Agak bingung dengan yang satu ini karena sebetulnya bagus dan format narasinya unik, but it doesn’t ‘take me in’. That’s it. Rasanya seperti sedan membaca monolog kisah perjalanan seseorang, yang berakhir dengan pertanyaan apakah itu benar-benar dialaminya atau ia pengidap kelainan jiwa yang mengkhayalkan kejadian itu? Dan tentang Ksatria Putih, sebetulnya mereka itu apa, ya? Sudah baca dua kali, tapi nggak nemu, did I miss sumthin’?

Bonmedo:

The author tries to build the intensity of the story through the world of the unknown and mystery. It does work, but some explanation which relate to logic prolly should be add. Like how the brother survive for 20 years?

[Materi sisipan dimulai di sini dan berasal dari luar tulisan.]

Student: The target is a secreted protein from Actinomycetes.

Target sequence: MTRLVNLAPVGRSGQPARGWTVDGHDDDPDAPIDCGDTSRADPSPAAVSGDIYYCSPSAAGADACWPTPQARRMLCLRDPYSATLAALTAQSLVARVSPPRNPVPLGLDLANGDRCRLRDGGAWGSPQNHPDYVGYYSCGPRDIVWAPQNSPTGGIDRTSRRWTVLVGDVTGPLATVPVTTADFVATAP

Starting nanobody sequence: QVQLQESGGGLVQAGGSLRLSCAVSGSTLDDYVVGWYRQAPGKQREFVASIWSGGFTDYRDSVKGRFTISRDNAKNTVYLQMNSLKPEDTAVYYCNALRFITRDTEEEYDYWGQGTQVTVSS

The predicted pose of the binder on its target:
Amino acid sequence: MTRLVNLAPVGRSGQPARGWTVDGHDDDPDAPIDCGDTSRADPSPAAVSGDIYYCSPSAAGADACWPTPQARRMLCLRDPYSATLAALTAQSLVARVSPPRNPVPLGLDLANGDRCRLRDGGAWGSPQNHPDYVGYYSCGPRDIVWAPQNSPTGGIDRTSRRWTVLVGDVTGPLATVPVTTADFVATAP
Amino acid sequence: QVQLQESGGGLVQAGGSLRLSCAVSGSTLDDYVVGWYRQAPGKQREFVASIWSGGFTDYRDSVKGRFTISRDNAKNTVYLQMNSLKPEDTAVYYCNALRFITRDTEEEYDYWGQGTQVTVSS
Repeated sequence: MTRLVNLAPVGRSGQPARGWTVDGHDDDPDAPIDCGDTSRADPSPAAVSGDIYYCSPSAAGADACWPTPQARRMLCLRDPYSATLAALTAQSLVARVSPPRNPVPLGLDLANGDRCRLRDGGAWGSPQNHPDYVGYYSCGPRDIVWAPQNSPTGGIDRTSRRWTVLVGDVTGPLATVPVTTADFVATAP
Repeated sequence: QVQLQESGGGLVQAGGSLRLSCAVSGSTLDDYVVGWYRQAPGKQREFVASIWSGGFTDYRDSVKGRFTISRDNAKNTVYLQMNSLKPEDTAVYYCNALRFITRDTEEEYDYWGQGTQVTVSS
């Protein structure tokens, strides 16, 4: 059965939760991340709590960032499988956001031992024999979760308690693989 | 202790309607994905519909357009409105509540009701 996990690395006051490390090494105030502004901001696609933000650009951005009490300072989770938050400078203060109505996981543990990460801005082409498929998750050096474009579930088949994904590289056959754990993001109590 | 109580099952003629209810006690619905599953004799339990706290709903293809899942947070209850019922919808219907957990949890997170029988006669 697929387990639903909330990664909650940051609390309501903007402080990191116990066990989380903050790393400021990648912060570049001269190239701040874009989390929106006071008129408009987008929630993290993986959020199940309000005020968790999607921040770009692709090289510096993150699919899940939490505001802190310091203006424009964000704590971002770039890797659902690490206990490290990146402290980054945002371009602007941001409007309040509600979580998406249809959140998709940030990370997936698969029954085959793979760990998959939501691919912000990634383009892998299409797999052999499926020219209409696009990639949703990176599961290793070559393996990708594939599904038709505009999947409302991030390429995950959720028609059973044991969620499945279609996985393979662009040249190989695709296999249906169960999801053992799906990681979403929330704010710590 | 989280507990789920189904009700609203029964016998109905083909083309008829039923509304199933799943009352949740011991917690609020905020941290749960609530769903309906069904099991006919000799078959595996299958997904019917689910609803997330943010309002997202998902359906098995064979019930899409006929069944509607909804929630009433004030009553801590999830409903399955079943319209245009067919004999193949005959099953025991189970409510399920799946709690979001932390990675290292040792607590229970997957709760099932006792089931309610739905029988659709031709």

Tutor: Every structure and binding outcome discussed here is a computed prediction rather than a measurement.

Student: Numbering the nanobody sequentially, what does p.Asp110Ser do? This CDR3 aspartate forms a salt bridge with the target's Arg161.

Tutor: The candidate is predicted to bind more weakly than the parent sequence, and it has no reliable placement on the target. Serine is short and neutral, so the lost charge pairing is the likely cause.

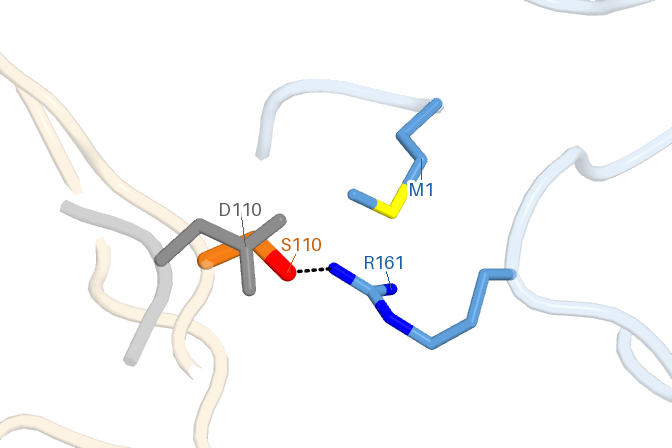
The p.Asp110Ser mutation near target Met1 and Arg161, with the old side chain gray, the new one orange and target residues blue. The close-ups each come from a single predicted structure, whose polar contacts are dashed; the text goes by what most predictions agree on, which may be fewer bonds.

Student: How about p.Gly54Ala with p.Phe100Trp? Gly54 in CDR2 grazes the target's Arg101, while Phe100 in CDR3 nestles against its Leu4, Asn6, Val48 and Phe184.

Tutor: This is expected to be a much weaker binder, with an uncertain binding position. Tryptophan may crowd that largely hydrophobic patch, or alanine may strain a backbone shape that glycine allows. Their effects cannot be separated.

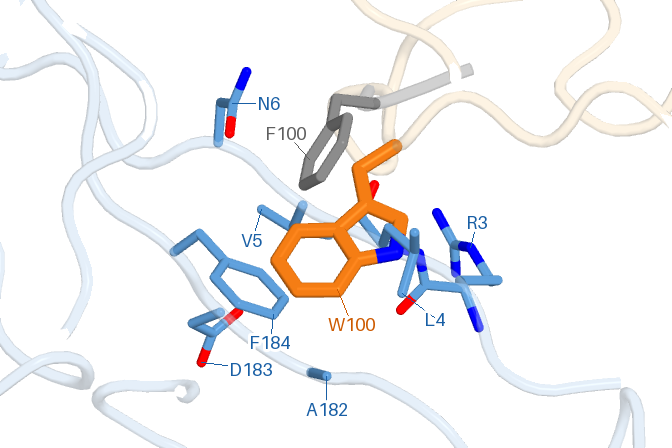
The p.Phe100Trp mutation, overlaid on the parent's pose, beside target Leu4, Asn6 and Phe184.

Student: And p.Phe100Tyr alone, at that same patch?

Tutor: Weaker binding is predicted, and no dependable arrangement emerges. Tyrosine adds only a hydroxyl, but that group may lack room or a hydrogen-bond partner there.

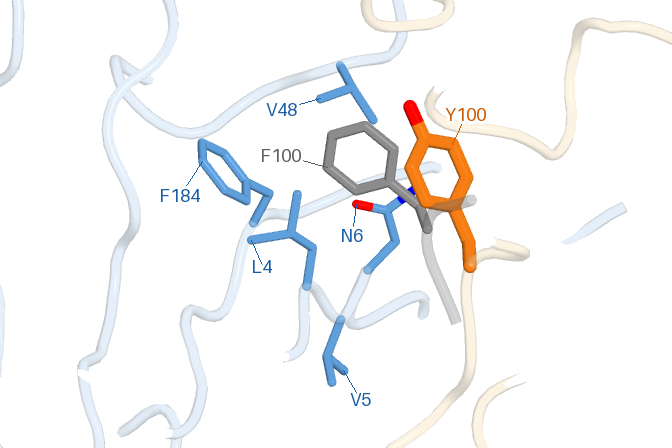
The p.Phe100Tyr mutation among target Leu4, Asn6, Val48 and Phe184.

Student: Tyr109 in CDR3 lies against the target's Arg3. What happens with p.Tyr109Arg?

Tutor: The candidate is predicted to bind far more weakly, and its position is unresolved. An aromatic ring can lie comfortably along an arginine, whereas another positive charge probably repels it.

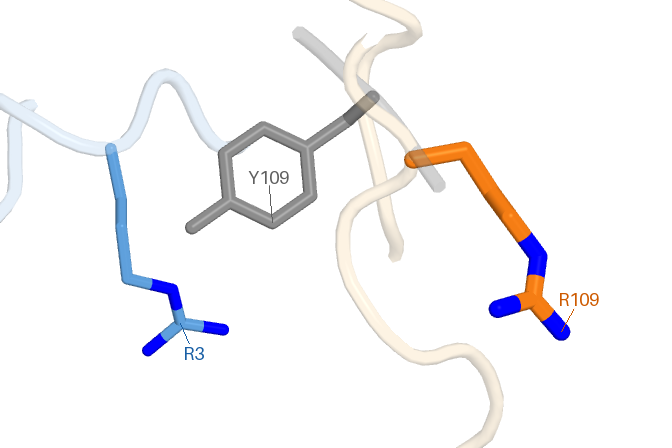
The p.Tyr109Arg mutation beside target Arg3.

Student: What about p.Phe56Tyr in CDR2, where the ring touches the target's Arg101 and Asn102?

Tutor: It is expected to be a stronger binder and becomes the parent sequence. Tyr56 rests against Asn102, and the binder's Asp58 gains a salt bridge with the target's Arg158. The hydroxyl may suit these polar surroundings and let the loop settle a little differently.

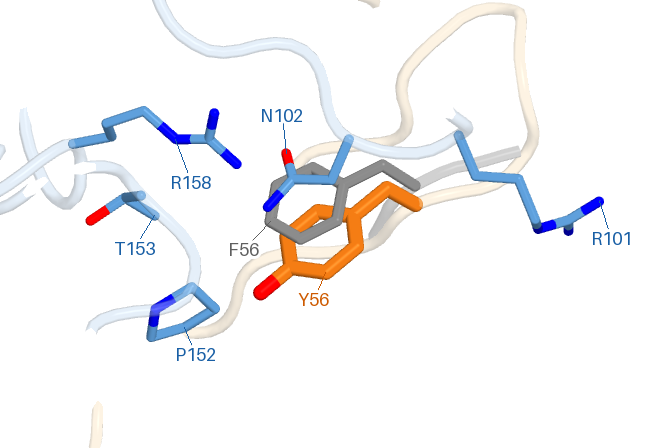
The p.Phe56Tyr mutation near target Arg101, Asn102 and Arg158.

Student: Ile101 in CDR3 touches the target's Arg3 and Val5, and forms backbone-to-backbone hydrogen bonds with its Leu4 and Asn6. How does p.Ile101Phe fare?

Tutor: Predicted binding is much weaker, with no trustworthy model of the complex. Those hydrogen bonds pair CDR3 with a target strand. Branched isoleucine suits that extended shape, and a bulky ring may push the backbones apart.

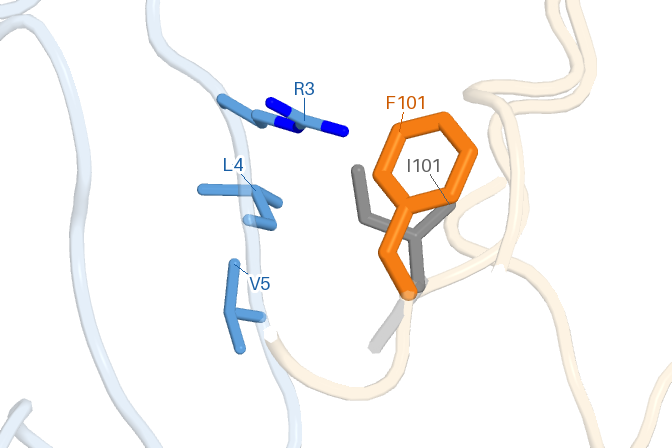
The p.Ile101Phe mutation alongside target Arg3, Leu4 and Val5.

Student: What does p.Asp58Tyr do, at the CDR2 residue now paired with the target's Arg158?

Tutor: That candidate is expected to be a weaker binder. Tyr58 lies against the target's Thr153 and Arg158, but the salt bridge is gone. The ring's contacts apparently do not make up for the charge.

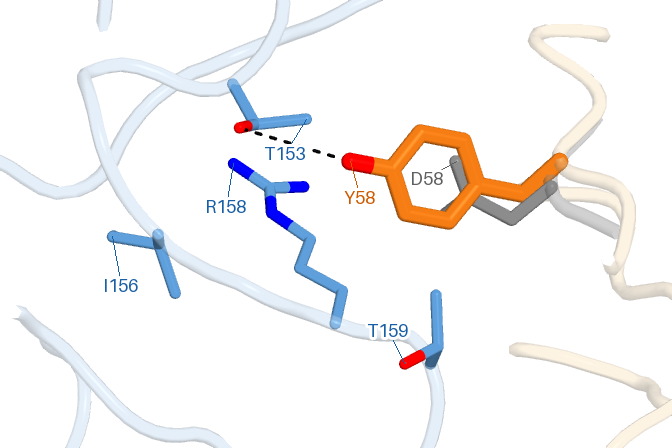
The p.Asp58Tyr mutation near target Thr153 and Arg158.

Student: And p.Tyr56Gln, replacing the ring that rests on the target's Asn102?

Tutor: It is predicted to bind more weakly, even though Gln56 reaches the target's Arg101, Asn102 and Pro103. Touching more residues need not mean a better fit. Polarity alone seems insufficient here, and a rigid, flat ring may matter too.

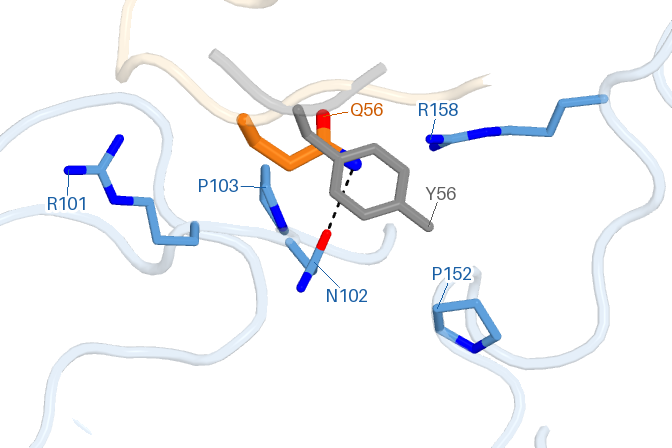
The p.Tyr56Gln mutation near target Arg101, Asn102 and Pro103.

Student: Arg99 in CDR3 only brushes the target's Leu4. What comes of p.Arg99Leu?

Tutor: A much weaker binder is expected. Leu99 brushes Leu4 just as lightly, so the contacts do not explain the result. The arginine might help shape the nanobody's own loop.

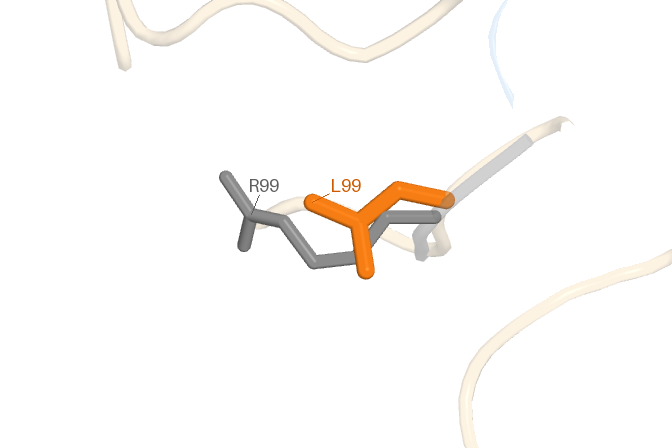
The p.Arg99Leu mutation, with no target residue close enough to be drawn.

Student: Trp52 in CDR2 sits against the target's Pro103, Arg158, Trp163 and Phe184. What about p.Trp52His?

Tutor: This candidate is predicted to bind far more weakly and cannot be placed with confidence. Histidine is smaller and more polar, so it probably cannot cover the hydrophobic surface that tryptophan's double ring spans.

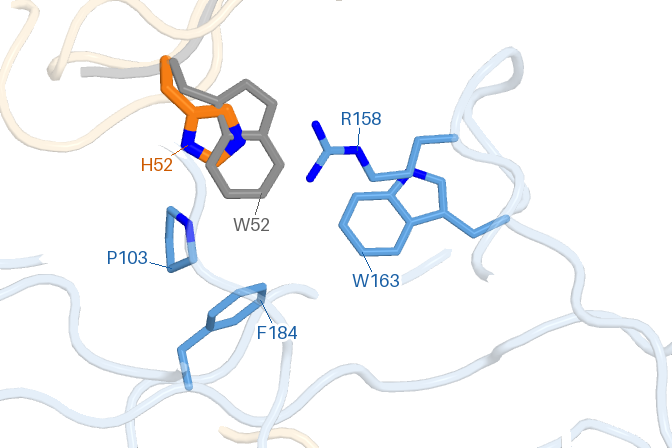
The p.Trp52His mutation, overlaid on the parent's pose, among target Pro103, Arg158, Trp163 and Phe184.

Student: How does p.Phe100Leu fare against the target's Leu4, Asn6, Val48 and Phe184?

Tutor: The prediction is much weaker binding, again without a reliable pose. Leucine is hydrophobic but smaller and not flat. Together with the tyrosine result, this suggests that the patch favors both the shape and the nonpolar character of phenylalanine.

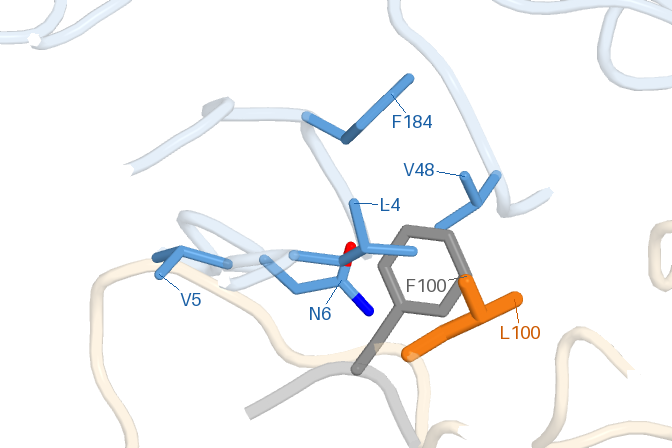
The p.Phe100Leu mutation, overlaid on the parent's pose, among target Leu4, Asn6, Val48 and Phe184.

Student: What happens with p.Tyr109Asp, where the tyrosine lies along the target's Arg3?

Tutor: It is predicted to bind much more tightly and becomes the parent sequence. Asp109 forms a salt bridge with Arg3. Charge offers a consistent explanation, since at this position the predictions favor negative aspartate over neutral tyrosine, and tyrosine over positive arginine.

Kunci Hitam – karya T. Rossi

Villam:

Kisah epik mengenai perjuangan manusia, elf dan ras-ras lainnya melawan ras kegelapan yang membuat setiap pembaca pasti langsung mengasosiasikannya dengan Legendarium Tolkien. Apalagi penamaan tokoh-tokohnya pun hampir mirip, walaupun T. Rossi juga memberikan nama-nama baru yang cukup unik. Karakter-karakter dan formula cerita segelnya sudah umum dipakai dalam cerita-cerita fantasi, tetapi buat kalangan penggemar dunia elf vs troll, warna klasik itu sekaligus pula menjadi kelebihannya. Ceritanya mengalir, walaupun di awal ada narasi panjang lebar tentang latar dunia yang menurut saya seharusnya bisa lebih dipersingkat. Ada banyak kalimat di mana pemilihan kata dan penempatan tanda bacanya kurang tepat. Deskripsi di adegan puncak juga kurang menggigit, kurang begitu jelas gambaran saat Kunci Hitam beraksi, misalnya. Namun secara keseluruhan saya cukup suka dengan cerita ini.

Dian:

Kisah ini berawal di akhir. Hehehe … maksudnya, ceritanya justru tentang akhir pertempuran, bertentangan dengan banyak cerpen lain yang justru dimulai dari awal kisah tapi endingnya menggantung, dan ini menarik. Gaya ceritanya enak dibaca tapi justru terhambat di karakter-karakter yang jumlahnya banyak tapi deskripsi fisiknya minim. Udah gitu namanya susah dibaca … huhuhu … coba ada gambaran dikiiiiit aja tentang masing-masing tokoh, biar lebih nyantol di ingatan. Dan coba Ara’el lebih bisa berperan, ngapain kek, jangan tergantung sama temen-temennya. Walopun si musuh juga kayaknya udah on their limit dan nggak bisa ngelawan banyak, tapi kan Ara’el bisa tuh nusuk Shades dan Ifis biar pedangnya gak nganggur … sayang, cowok gagah tapi perannya dikit … :”>

Bonmedo:

Way too many things for a 7 pages short story, making this story out of focus and a bit confusing, especially with so many difficult names and character being crampped in such a short story.